Об этике самураев Дайдодзи Юдзана (1639—1730) изложил принци­пы «Пути самурая»: «Истинная храбрость заклю­чается в том, чтобы жить, когда правомерно жить; и умереть, когда пра­вомерно умереть.

— К смерти следует идти с ясным сознанием того, что надлежит де­лать самураю и что унижает его достоинство.

— Следует взвешивать каждое слово и неизменно задавать себе во­прос, правда ли то, что собираешься сказать.

— Необходимо быть умеренным в еде и избегать распущенности.

— В делах повседневных помнить о смерти и хранить это слово в сердце.

— Уважать правило «ствола и ветвей». Забыть его — значит нико­гда не постигнуть добродетели, а человек, пренебрегающий добродете­лью сыновней почтительности, не есть самурай. Родители — ствол дре­ва, дети — его ветви.
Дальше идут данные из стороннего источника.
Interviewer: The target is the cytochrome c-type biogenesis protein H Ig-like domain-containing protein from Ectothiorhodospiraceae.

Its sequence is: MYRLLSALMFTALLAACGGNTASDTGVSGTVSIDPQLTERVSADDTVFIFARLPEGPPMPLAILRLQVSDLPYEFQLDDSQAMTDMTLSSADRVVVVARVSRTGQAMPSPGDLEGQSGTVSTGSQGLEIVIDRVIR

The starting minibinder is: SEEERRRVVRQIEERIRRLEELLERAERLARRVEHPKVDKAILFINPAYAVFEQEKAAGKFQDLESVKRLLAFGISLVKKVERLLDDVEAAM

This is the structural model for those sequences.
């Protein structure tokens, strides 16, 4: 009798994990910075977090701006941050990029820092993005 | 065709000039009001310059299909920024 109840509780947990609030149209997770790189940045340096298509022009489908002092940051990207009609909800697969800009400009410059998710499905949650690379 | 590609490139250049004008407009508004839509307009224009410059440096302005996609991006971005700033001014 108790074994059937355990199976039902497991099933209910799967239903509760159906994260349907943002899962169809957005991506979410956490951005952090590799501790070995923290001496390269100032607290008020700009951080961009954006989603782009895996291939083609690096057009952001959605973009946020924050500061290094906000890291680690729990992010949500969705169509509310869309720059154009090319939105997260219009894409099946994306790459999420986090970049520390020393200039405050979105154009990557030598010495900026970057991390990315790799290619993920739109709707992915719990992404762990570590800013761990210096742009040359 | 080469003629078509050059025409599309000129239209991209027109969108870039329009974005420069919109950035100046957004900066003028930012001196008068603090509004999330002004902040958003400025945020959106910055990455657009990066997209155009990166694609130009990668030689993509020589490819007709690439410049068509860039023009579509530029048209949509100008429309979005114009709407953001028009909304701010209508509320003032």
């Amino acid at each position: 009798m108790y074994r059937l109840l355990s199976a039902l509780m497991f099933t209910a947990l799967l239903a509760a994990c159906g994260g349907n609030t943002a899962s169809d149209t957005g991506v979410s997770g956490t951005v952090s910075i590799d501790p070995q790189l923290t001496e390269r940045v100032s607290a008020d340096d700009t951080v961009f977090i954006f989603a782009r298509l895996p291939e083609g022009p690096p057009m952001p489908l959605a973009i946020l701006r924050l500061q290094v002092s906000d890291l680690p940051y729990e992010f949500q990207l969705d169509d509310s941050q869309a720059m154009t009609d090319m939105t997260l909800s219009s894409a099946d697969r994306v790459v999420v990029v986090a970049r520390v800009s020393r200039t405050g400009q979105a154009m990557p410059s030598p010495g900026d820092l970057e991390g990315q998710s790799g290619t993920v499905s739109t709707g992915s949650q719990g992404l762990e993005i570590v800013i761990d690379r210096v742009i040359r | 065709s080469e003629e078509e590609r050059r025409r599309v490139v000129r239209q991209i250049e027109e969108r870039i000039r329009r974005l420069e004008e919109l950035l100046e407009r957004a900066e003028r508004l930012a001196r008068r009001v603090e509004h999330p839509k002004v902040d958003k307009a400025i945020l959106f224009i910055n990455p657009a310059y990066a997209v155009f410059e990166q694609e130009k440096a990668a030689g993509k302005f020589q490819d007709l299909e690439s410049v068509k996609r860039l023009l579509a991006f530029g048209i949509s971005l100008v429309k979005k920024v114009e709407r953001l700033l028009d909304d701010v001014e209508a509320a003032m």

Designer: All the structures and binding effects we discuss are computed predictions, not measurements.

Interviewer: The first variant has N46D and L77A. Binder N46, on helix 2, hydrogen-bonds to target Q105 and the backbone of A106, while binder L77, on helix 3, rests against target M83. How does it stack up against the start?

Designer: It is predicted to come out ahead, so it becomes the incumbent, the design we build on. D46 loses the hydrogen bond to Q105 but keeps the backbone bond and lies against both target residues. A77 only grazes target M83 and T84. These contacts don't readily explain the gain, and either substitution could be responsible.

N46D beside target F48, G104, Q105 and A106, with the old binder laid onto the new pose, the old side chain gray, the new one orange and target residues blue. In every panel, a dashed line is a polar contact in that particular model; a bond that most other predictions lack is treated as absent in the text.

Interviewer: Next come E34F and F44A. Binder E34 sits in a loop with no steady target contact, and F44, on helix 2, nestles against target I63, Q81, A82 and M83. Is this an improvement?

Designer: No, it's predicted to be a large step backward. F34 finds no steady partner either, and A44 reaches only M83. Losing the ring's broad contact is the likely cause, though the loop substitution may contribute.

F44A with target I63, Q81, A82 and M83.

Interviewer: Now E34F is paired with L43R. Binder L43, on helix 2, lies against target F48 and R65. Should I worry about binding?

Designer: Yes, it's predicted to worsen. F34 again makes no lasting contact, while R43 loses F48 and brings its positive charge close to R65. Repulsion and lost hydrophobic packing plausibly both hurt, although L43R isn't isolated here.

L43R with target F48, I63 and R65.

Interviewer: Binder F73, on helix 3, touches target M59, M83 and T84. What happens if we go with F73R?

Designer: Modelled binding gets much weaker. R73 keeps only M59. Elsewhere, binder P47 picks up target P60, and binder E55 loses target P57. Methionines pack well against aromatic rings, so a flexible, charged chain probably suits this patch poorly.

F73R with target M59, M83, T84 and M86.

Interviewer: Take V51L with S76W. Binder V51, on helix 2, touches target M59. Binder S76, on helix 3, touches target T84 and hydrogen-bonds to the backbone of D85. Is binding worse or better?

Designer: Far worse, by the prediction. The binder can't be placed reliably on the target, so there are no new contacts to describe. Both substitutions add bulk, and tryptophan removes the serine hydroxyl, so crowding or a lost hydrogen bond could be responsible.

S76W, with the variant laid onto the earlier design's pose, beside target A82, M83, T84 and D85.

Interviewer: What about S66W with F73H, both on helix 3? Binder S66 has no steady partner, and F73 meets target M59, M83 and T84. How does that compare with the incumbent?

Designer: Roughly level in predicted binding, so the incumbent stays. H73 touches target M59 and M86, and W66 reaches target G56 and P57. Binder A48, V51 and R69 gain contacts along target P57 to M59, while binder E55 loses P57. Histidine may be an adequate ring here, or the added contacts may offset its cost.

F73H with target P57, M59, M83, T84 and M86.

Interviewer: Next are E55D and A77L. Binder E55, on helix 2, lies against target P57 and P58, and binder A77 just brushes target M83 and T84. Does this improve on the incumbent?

Самурай должен быть не только примерным сыном, но и верно­подданным. Он не оставит господина даже в том случае, если число вассалов его сократится со ста до десяти и с десяти до одного.

435

На войне верность самурая проявляется в том, чтобы без страха идти на вражеские стрелы и копья, жертвуя жизнью, если того требу­ет долг.

— Верность, справедливость и мужество суть три природные доб­родетели самурая.

— Во время сна самураю не следует ложиться ногами в сторону ре­зиденции сюзерена. В сторону господина не подобает целиться ни при стрельбе из лука, ни при упражнениях с копьем.

— Если самурай, лежа в постели, слышит разговор о своем господи­не или собирается сказать что-либо сам, он должен встать и одеться.

— Сокол не подбирает брошенные зерна, даже если умирает с голо­ду. Так и самурай, орудуя зубочисткой, должен показывать, что сыт, даже если он ничего не ел.

— Если на войне самураю случится проиграть бой и он должен бу­дет сложить голову, ему следует гордо назвать свое имя и умереть с улыбкой, без унизительной поспешности.

— Будучи смертельно ранен, так что никакие средства уже не могут его спасти, самурай должен почтительно обратиться со словами про­щания к старшим по положению и спокойно испустить дух, подчиня­ясь неизбежному.

— Обладающий лишь грубой силой недостоин звания самурая. Не говоря уж о необходимости изучения наук, воин должен использовать досуг для упражнений в поэзии и постижения чайной церемонии.

— Возле своего дома самурай может соорудить скромный чайный павильон, в котором надлежит использовать новые картины — какэ­моно, современные скромные чашки и нелакированный керамический чайник».